**What to produce**
Below are the records; repeat them in full, exactly.

=== Input ===

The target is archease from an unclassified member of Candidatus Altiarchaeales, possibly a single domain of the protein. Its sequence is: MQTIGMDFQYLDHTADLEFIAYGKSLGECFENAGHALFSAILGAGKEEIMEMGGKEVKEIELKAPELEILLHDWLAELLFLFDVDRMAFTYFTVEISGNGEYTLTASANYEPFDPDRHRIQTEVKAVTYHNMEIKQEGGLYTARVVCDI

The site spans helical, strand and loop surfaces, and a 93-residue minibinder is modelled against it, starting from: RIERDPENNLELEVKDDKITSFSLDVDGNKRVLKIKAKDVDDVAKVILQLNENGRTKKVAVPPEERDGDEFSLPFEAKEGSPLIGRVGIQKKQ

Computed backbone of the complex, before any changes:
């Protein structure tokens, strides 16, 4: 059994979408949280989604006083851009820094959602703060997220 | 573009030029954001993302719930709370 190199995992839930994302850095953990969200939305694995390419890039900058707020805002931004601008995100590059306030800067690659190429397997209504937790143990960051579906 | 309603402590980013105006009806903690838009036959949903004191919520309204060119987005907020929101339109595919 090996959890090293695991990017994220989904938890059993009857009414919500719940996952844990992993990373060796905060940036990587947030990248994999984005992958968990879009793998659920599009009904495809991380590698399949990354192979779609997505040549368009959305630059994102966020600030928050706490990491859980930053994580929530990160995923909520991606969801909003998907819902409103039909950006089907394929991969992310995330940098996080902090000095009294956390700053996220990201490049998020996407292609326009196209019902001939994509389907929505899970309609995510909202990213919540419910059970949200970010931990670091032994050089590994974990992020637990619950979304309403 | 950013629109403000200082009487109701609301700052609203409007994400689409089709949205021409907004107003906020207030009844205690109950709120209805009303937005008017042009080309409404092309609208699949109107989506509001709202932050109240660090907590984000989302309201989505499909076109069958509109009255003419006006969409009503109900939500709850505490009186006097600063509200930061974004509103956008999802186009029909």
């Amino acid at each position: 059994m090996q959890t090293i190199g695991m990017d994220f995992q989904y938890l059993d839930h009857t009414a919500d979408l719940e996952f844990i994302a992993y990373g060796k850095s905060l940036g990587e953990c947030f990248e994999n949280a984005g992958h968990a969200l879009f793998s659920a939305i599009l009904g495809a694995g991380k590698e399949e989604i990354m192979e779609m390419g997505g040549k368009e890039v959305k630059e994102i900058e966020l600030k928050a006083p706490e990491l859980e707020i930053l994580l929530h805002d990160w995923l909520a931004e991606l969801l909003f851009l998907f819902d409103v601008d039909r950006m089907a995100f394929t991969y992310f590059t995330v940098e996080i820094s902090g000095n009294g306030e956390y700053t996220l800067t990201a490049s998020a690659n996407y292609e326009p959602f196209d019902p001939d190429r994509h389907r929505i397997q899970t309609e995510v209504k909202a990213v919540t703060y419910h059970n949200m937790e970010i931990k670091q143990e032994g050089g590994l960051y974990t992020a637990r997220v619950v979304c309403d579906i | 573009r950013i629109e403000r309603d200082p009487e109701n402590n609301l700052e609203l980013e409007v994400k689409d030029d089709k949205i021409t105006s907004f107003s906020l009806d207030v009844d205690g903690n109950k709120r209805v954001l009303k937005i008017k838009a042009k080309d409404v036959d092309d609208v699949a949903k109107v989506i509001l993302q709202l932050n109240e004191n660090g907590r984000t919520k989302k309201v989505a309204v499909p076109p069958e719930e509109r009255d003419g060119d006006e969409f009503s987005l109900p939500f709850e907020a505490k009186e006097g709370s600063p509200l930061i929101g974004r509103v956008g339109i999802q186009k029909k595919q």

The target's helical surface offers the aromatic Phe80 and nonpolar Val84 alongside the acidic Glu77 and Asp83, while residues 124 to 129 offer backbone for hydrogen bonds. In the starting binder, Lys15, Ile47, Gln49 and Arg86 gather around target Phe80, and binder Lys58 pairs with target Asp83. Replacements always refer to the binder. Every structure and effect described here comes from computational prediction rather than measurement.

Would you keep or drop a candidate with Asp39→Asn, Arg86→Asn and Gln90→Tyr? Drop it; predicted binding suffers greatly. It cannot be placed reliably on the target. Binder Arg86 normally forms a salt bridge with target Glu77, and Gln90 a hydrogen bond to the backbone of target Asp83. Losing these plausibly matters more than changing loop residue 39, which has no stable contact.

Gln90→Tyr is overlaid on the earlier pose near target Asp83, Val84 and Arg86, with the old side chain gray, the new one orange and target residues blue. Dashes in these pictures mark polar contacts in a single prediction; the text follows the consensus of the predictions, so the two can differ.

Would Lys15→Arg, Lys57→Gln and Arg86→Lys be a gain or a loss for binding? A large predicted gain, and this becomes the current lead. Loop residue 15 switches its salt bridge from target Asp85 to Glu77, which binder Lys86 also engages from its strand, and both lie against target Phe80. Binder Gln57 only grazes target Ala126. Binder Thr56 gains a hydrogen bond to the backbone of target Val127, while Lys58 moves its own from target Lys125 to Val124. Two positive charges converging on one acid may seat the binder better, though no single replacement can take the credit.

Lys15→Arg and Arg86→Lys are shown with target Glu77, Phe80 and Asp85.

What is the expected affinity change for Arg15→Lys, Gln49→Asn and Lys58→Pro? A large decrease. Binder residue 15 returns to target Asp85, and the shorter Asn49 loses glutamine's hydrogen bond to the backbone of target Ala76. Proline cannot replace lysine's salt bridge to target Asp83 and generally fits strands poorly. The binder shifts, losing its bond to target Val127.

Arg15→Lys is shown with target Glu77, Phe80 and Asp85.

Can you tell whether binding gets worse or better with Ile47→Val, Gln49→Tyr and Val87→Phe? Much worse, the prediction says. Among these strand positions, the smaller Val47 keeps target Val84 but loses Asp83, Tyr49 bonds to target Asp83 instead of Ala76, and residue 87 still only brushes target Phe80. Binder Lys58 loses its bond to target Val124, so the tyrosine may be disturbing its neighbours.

===

**Finished exercise**
The target is archease from an unclassified member of Candidatus Altiarchaeales, possibly a single domain of the protein. Its sequence is: MQTIGMDFQYLDHTADLEFIAYGKSLGECFENAGHALFSAILGAGKEEIMEMGGKEVKEIELKAPELEILLHDWLAELLFLFDVDRMAFTYFTVEISGNGEYTLTASANYEPFDPDRHRIQTEVKAVTYHNMEIKQEGGLYTARVVCDI

The site spans helical, strand and loop surfaces, and a 93-residue minibinder is modelled against it, starting from: RIERDPENNLELEVKDDKITSFSLDVDGNKRVLKIKAKDVDDVAKVILQLNENGRTKKVAVPPEERDGDEFSLPFEAKEGSPLIGRVGIQKKQ

Computed backbone of the complex, before any changes:
């Protein structure tokens, strides 16, 4: 059994979408949280989604006083851009820094959602703060997220 | 573009030029954001993302719930709370 190199995992839930994302850095953990969200939305694995390419890039900058707020805002931004601008995100590059306030800067690659190429397997209504937790143990960051579906 | 309603402590980013105006009806903690838009036959949903004191919520309204060119987005907020929101339109595919 090996959890090293695991990017994220989904938890059993009857009414919500719940996952844990992993990373060796905060940036990587947030990248994999984005992958968990879009793998659920599009009904495809991380590698399949990354192979779609997505040549368009959305630059994102966020600030928050706490990491859980930053994580929530990160995923909520991606969801909003998907819902409103039909950006089907394929991969992310995330940098996080902090000095009294956390700053996220990201490049998020996407292609326009196209019902001939994509389907929505899970309609995510909202990213919540419910059970949200970010931990670091032994050089590994974990992020637990619950979304309403 | 950013629109403000200082009487109701609301700052609203409007994400689409089709949205021409907004107003906020207030009844205690109950709120209805009303937005008017042009080309409404092309609208699949109107989506509001709202932050109240660090907590984000989302309201989505499909076109069958509109009255003419006006969409009503109900939500709850505490009186006097600063509200930061974004509103956008999802186009029909």
């Amino acid at each position: 059994m090996q959890t090293i190199g695991m990017d994220f995992q989904y938890l059993d839930h009857t009414a919500d979408l719940e996952f844990i994302a992993y990373g060796k850095s905060l940036g990587e953990c947030f990248e994999n949280a984005g992958h968990a969200l879009f793998s659920a939305i599009l009904g495809a694995g991380k590698e399949e989604i990354m192979e779609m390419g997505g040549k368009e890039v959305k630059e994102i900058e966020l600030k928050a006083p706490e990491l859980e707020i930053l994580l929530h805002d990160w995923l909520a931004e991606l969801l909003f851009l998907f819902d409103v601008d039909r950006m089907a995100f394929t991969y992310f590059t995330v940098e996080i820094s902090g000095n009294g306030e956390y700053t996220l800067t990201a490049s998020a690659n996407y292609e326009p959602f196209d019902p001939d190429r994509h389907r929505i397997q899970t309609e995510v209504k909202a990213v919540t703060y419910h059970n949200m937790e970010i931990k670091q143990e032994g050089g590994l960051y974990t992020a637990r997220v619950v979304c309403d579906i | 573009r950013i629109e403000r309603d200082p009487e109701n402590n609301l700052e609203l980013e409007v994400k689409d030029d089709k949205i021409t105006s907004f107003s906020l009806d207030v009844d205690g903690n109950k709120r209805v954001l009303k937005i008017k838009a042009k080309d409404v036959d092309d609208v699949a949903k109107v989506i509001l993302q709202l932050n109240e004191n660090g907590r984000t919520k989302k309201v989505a309204v499909p076109p069958e719930e509109r009255d003419g060119d006006e969409f009503s987005l109900p939500f709850e907020a505490k009186e006097g709370s600063p509200l930061i929101g974004r509103v956008g339109i999802q186009k029909k595919q």

The target's helical surface offers the aromatic Phe80 and nonpolar Val84 alongside the acidic Glu77 and Asp83, while residues 124 to 129 offer backbone for hydrogen bonds. In the starting binder, Lys15, Ile47, Gln49 and Arg86 gather around target Phe80, and binder Lys58 pairs with target Asp83. Replacements always refer to the binder. Every structure and effect described here comes from computational prediction rather than measurement.

Would you keep or drop a candidate with Asp39→Asn, Arg86→Asn and Gln90→Tyr? Drop it; predicted binding suffers greatly. It cannot be placed reliably on the target. Binder Arg86 normally forms a salt bridge with target Glu77, and Gln90 a hydrogen bond to the backbone of target Asp83. Losing these plausibly matters more than changing loop residue 39, which has no stable contact.

Gln90→Tyr is overlaid on the earlier pose near target Asp83, Val84 and Arg86, with the old side chain gray, the new one orange and target residues blue. Dashes in these pictures mark polar contacts in a single prediction; the text follows the consensus of the predictions, so the two can differ.

Would Lys15→Arg, Lys57→Gln and Arg86→Lys be a gain or a loss for binding? A large predicted gain, and this becomes the current lead. Loop residue 15 switches its salt bridge from target Asp85 to Glu77, which binder Lys86 also engages from its strand, and both lie against target Phe80. Binder Gln57 only grazes target Ala126. Binder Thr56 gains a hydrogen bond to the backbone of target Val127, while Lys58 moves its own from target Lys125 to Val124. Two positive charges converging on one acid may seat the binder better, though no single replacement can take the credit.

Lys15→Arg and Arg86→Lys are shown with target Glu77, Phe80 and Asp85.

What is the expected affinity change for Arg15→Lys, Gln49→Asn and Lys58→Pro? A large decrease. Binder residue 15 returns to target Asp85, and the shorter Asn49 loses glutamine's hydrogen bond to the backbone of target Ala76. Proline cannot replace lysine's salt bridge to target Asp83 and generally fits strands poorly. The binder shifts, losing its bond to target Val127.

Arg15→Lys is shown with target Glu77, Phe80 and Asp85.

Can you tell whether binding gets worse or better with Ile47→Val, Gln49→Tyr and Val87→Phe? Much worse, the prediction says. Among these strand positions, the smaller Val47 keeps target Val84 but loses Asp83, Tyr49 bonds to target Asp83 instead of Ala76, and residue 87 still only brushes target Phe80. Binder Lys58 loses its bond to target Val124, so the tyrosine may be disturbing its neighbours.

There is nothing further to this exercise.